Excised pulmonic valve homograft showing adherent vegetations. Hematoxylin and eosin stain showing the necro-inflammatory vegetations on the pulmonary homograft.
Fig. 6.
Gram stain highlighting numerous colonies of Gram variable coccal organisms in the vegetation. GMS stain highlighting numerous colonies of nonviable coccal organisms in the vegetation.
Currently, the patient continues to follow with cardiology and cardiothoracic surgery and is undergoing cardiac rehabilitation. He has remained afebrile, without rigors or night sweats and was discharged from the hospital.
Discussion
Imaging is pivotal in the diagnosis and management of infective endocarditis and its complications.
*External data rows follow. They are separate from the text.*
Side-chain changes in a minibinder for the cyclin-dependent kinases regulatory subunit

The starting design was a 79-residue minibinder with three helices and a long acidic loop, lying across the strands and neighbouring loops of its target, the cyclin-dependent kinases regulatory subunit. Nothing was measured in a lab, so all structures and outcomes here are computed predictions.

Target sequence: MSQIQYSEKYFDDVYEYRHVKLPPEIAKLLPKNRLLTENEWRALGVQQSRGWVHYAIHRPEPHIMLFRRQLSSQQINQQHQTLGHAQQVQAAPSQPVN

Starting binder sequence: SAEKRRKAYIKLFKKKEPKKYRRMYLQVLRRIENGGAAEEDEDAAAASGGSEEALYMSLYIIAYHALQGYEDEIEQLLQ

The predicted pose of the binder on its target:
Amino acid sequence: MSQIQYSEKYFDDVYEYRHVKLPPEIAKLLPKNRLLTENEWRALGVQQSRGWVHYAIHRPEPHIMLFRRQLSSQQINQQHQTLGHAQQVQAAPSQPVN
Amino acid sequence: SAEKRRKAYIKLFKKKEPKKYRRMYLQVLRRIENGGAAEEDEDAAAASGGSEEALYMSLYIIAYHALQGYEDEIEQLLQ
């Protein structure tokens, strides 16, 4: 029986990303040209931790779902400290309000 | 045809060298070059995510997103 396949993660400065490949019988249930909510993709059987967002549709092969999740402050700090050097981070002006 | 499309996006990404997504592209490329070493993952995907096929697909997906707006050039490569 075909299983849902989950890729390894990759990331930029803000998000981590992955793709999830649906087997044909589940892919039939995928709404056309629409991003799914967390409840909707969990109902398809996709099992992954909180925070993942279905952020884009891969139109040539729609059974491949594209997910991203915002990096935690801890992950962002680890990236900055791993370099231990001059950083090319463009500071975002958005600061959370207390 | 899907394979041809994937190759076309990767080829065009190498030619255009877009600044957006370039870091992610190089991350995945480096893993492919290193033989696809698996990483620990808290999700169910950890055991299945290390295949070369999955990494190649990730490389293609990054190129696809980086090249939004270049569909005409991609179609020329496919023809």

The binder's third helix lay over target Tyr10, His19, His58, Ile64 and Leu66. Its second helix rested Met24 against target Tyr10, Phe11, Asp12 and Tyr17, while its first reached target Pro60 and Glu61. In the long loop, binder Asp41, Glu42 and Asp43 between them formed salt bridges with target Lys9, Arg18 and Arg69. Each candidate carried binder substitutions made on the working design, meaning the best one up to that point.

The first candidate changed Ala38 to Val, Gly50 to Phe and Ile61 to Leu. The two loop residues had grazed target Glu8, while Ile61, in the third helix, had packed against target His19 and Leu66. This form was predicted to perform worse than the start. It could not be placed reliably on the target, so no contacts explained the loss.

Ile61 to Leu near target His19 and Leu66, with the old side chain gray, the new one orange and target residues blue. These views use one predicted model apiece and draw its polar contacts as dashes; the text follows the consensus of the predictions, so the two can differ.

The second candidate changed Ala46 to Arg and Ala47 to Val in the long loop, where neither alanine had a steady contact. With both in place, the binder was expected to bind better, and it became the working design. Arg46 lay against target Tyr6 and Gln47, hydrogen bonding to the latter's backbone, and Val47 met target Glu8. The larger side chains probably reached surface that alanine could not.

The major components of the modified Duke criteria include 1) bacteremia by suspected organisms and 2) echocardiographic findings of valvular vegetations or new regurgitant murmur [18]. In comparing our patient's presentation, vegetations on the pulmonic valve were able to be visualized by TTE, while TEE was needed to appreciate the aortic root abscess. On echocardiography, paravalvular abscesses are likely to appear as areas of nonhomogeneous perivalvular thickening with hyperechoic features [19,20].
The use of CTA can more conclusively define aortic root and perivalvular abscesses. As in the presented patient, extraluminal contrast provides a marker for abscess formation, with concurrent inflammatory processes represented as hypodense thickening, which was difficult to appreciate using TEE. Other complications from aortic root abscesses can include phlegmon accumulation and gas locules within surrounding tissue [21]. Other imaging techniques useful in aiding management of aortic root abscesses include CT, MRI, and Gallium-67 SPECT [22].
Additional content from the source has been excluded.